Emily Andrews, digital content producer at PR firm Octopus Group: “At Octopus Group we have a ‘mindfulness pod’, where our employees can take five. The pod is k

itted out with a virtual-reality headset, loaded with mindfulness and guided meditation exercises. Audio is accompanied by visuals of tranquil jungles, beaches, and other natural, relaxing scenes.

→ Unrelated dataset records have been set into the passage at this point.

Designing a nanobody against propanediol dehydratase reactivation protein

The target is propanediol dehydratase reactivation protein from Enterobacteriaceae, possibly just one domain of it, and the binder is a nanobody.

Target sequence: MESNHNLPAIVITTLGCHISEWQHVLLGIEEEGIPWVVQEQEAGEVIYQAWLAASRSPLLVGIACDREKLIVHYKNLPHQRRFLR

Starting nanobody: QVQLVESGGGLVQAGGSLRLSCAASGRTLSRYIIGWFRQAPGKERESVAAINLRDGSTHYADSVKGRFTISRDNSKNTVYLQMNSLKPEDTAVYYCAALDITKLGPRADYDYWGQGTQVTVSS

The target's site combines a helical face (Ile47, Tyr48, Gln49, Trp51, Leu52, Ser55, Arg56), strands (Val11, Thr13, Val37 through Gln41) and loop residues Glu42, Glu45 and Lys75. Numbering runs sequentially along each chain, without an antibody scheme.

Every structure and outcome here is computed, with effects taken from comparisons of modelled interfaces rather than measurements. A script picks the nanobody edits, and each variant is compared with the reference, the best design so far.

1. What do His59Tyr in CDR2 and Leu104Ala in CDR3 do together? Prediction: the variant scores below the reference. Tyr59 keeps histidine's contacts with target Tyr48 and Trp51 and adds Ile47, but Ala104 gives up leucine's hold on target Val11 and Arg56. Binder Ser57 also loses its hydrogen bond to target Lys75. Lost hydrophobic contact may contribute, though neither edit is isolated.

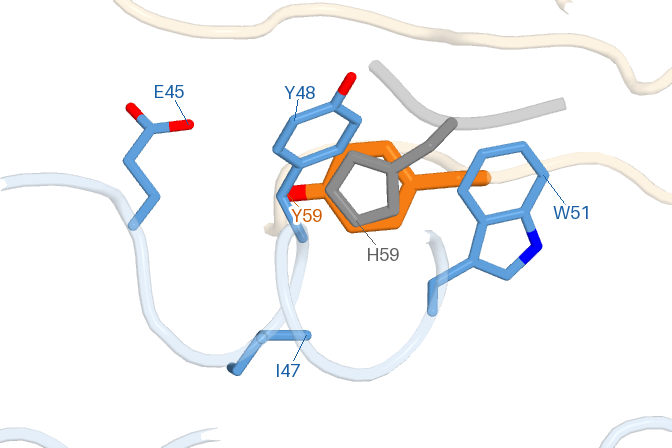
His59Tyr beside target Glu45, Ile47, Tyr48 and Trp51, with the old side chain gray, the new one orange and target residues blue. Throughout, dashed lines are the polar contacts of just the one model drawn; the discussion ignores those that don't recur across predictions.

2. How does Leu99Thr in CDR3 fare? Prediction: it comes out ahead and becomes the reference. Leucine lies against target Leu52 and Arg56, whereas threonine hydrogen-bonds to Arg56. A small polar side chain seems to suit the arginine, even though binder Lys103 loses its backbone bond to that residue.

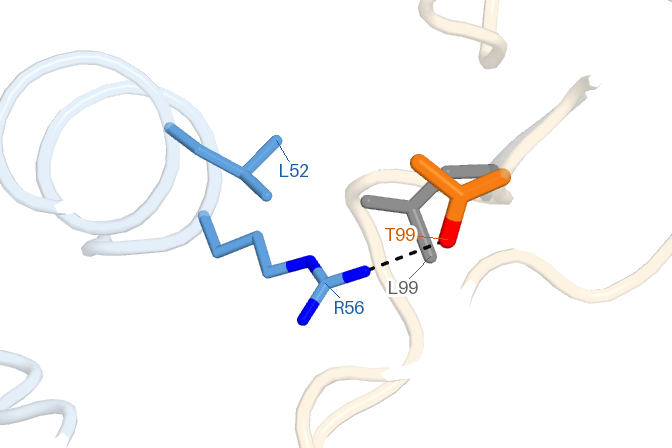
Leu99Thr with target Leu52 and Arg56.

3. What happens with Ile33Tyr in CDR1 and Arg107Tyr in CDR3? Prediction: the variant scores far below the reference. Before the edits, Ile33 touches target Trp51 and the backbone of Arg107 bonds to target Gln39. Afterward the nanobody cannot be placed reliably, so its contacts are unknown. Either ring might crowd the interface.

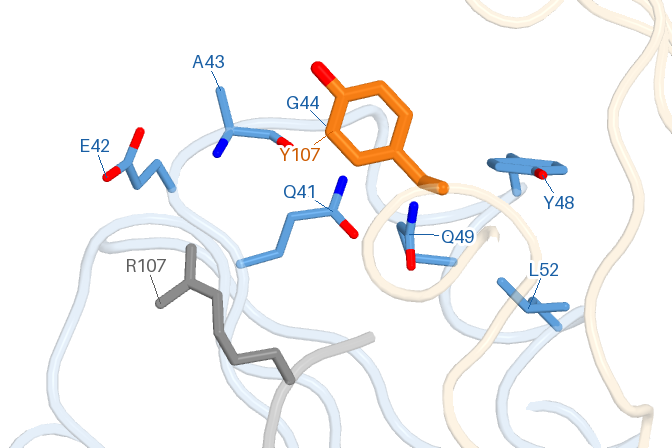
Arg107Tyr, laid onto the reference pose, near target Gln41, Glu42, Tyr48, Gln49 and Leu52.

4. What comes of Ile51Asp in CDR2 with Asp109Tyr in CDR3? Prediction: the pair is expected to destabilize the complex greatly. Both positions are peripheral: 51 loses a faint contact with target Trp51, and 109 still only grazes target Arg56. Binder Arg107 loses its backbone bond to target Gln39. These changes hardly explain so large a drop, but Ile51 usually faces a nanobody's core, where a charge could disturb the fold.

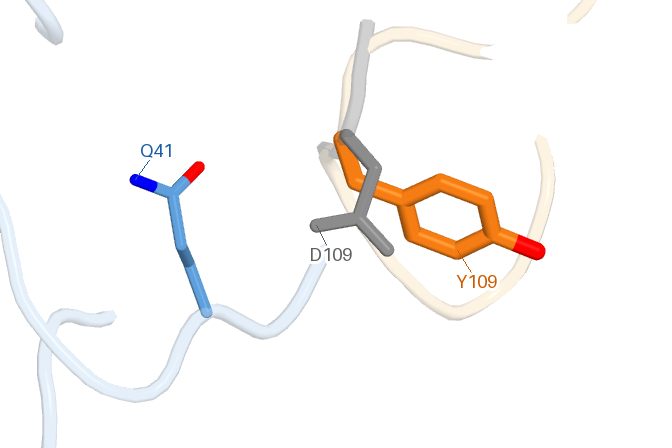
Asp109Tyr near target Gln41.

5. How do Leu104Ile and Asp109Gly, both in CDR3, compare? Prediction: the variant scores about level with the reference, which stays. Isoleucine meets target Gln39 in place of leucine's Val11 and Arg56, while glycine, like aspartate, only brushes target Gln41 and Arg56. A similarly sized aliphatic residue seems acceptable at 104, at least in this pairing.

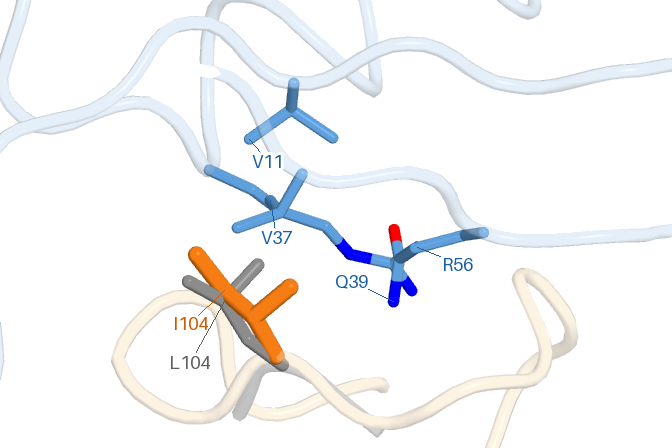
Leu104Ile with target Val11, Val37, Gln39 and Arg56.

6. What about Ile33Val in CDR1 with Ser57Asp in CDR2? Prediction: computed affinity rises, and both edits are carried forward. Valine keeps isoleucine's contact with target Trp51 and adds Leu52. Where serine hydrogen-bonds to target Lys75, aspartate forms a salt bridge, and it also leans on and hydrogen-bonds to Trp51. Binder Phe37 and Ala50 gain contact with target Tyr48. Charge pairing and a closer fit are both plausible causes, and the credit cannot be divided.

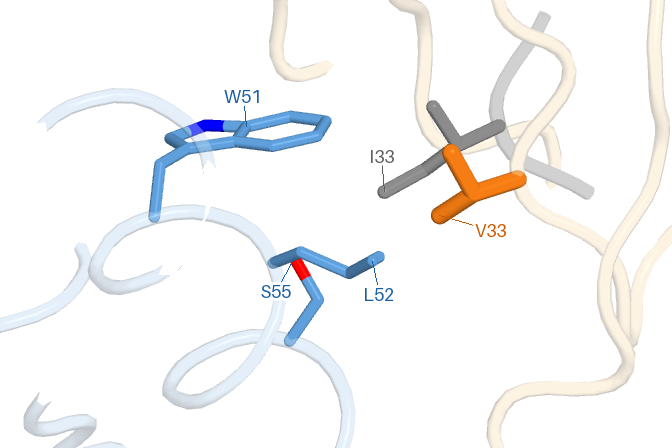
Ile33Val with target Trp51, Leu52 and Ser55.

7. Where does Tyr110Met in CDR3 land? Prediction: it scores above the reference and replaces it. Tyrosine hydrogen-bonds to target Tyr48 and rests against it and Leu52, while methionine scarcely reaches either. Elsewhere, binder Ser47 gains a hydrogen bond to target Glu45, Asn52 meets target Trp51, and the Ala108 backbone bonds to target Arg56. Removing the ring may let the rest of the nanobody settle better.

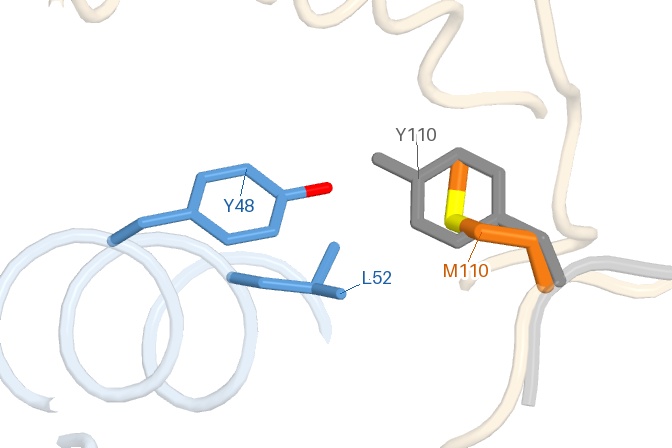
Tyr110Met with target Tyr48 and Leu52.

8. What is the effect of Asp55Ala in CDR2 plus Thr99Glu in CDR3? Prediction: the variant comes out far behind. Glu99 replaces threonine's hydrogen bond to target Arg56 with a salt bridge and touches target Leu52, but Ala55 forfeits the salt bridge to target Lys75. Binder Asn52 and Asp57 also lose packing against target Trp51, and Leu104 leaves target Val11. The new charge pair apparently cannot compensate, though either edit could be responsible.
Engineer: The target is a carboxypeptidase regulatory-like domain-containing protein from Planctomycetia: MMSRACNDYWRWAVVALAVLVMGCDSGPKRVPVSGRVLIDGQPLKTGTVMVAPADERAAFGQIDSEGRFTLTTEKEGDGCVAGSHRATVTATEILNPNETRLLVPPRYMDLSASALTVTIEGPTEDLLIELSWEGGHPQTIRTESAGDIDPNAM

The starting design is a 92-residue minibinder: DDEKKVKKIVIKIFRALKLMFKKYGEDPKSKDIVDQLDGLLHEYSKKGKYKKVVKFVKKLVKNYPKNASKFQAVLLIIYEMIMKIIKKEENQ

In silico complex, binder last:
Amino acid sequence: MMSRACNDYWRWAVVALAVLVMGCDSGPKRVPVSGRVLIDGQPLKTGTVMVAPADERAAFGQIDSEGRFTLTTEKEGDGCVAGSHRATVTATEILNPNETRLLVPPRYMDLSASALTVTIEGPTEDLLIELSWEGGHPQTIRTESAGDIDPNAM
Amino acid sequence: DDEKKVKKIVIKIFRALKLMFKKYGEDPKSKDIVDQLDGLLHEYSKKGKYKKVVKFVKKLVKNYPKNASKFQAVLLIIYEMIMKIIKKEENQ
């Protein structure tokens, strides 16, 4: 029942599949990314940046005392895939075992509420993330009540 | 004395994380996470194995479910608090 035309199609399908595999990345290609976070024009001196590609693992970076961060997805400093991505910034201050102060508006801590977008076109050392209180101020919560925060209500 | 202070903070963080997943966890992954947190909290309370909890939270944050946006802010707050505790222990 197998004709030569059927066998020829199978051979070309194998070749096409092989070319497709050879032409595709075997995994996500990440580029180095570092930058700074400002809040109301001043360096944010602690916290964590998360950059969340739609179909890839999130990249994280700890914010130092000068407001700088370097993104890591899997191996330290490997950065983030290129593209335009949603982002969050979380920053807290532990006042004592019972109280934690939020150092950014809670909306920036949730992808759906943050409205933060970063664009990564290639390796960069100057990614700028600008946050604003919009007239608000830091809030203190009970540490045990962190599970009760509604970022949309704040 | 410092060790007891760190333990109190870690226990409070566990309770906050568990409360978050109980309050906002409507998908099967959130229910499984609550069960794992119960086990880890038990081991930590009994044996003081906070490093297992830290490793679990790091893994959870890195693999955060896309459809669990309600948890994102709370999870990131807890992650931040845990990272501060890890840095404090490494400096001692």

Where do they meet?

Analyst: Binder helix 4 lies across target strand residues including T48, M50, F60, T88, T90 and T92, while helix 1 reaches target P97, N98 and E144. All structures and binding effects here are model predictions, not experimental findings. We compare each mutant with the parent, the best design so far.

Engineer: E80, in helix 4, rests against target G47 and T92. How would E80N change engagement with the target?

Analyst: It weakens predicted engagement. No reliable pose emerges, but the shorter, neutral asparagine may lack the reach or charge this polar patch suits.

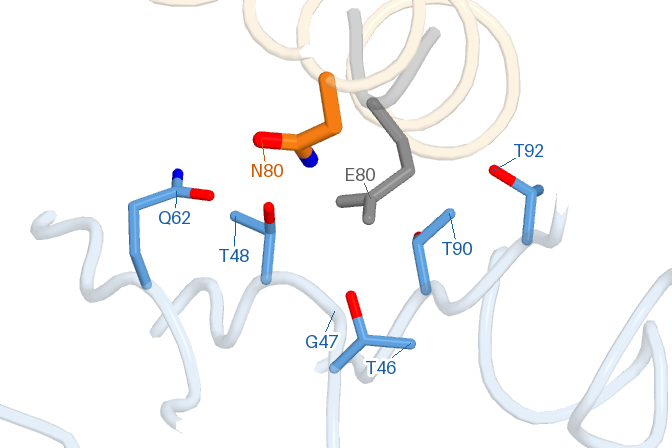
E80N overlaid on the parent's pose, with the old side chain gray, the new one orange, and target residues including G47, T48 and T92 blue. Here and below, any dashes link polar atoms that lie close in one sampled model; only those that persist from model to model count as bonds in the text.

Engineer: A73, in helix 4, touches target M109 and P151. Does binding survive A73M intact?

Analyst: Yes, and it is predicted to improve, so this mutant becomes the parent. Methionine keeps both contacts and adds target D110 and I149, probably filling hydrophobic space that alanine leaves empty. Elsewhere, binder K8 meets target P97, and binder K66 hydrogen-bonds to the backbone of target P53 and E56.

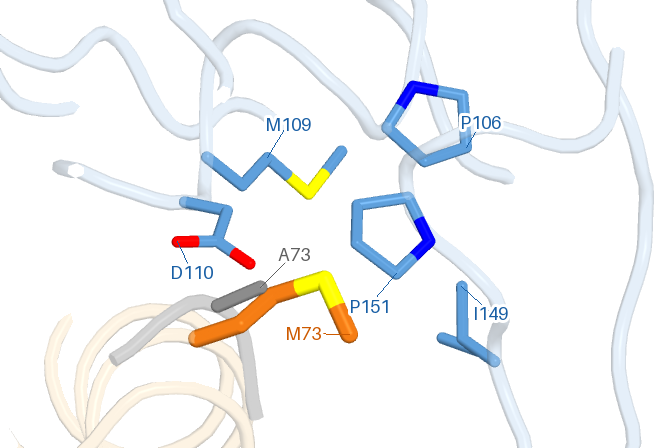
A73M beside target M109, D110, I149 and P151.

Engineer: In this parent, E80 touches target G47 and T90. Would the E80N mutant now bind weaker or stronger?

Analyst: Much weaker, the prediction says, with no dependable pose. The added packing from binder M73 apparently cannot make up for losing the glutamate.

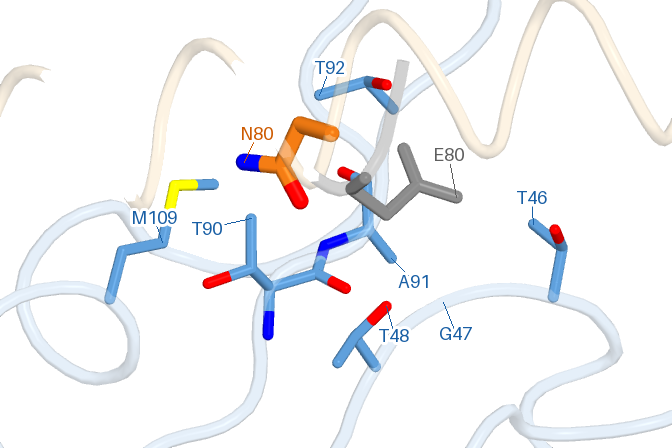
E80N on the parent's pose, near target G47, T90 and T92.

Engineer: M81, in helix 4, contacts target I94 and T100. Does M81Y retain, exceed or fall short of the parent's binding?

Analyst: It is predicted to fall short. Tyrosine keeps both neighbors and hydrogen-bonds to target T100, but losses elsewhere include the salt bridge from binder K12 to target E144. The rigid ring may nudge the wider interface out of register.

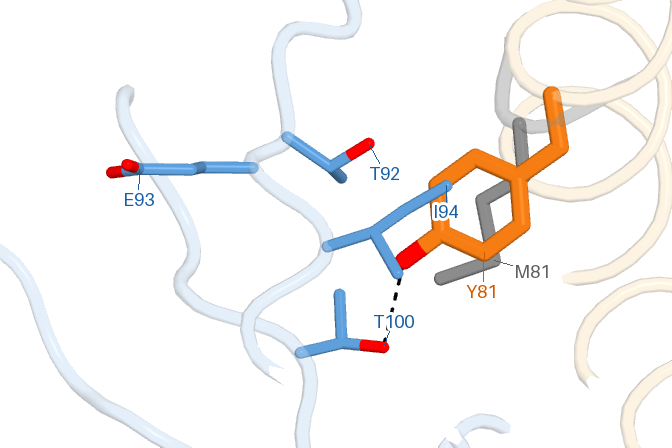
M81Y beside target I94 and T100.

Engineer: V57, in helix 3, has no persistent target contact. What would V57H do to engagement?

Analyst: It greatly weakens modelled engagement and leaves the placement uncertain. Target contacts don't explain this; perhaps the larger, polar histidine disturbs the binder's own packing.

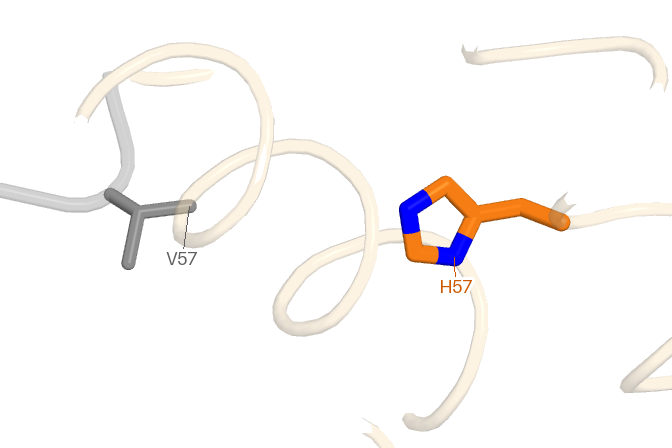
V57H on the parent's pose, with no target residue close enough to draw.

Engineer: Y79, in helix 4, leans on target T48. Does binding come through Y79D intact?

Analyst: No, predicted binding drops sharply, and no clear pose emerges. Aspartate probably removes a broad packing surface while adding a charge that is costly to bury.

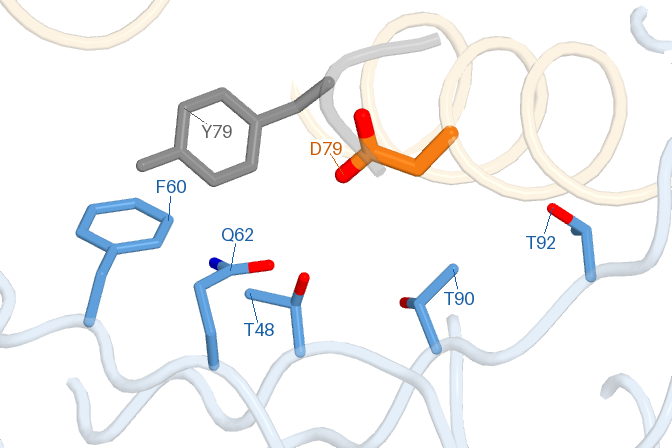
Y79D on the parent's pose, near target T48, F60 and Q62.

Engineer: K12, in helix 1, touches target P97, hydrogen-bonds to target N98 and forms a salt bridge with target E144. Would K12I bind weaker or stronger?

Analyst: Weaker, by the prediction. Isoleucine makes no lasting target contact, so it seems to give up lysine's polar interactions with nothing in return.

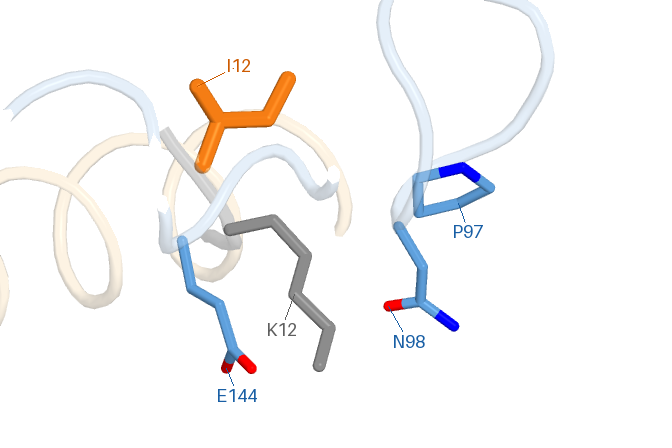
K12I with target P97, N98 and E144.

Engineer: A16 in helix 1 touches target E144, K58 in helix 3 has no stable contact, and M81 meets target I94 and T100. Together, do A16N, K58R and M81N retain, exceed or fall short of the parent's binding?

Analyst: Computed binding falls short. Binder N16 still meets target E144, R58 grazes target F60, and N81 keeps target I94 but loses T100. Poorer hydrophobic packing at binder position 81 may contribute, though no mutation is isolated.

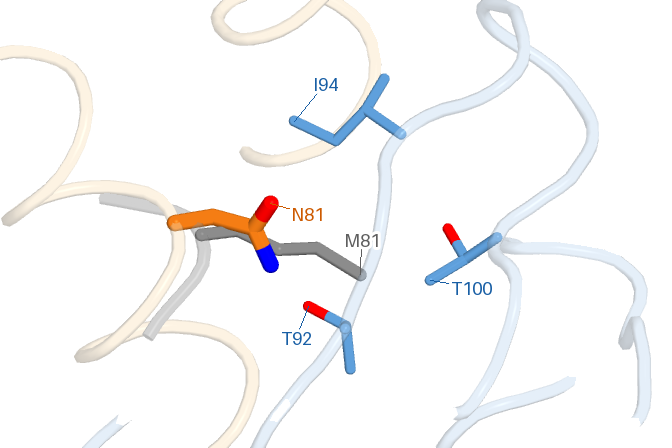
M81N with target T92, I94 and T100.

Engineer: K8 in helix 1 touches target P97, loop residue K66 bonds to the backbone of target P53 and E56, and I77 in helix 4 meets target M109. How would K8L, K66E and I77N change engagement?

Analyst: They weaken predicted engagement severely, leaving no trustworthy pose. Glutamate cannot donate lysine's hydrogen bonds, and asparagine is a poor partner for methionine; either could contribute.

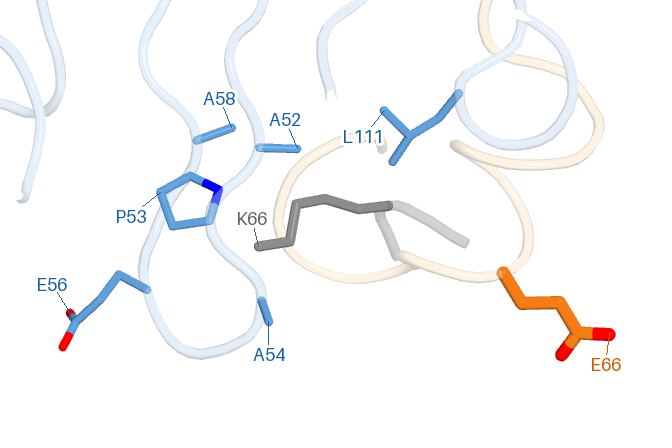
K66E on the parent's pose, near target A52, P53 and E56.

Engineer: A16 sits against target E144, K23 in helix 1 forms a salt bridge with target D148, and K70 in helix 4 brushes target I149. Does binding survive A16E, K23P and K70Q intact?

“The effect is to transport employees temporarily from the office environment – helping them destress and recharge. We plan to test usage of the pod, and any positive effects it has on our employees, their wellbeing, and their productivity.“

We escape

Bethanie Dennis, senior content and digital PR manager at marketing agency AGY47: “I don’t believe you can be creative at all when you are stressed and busy, the best ideas come from people when they are relaxed, walking the dog, in the shower, anywhere but the office! The key is to create a culture where managers aren’t clock watching and have complete trust in their staff, that’s the only way you can get the best out of people. I encourage my staff to go on walks, go to a different part of the office or have long breaks through the day.”

We go to the gym

Richard Cook managing director of agency Champion Comms: “Our offices are right next door to the gym and I love it when my team goes and has a cheeky work-out during the day, although not all at once. We don’t police that, people make their own decisions based on colleagues’ plans and work-loads. I see that the more integrated work is into people’s lives, the more stable the team. When people come back, buzzing from endorphins they are often in a much better mood and more productive. New starters to our company tend to be a bit hesitant about this, they don’t want to give the wrong impression I guess. After a week or two they see it is perfectly normal and get more relaxed about it. It also give people their evenings back. Instead of hitting the gym at rush hour, as they might normally do, they have an evening off knowing that they have already worked out. Another advantage is that it is a great leveller in terms of removing hierarchy. When you are gasping for breath and going for your personal best, nobody cares what your job title is.“

Writing this I have been sitting here so long I am getting cramp, so that’s it for now, I’m taking a break… now where did I put that biscuit tin?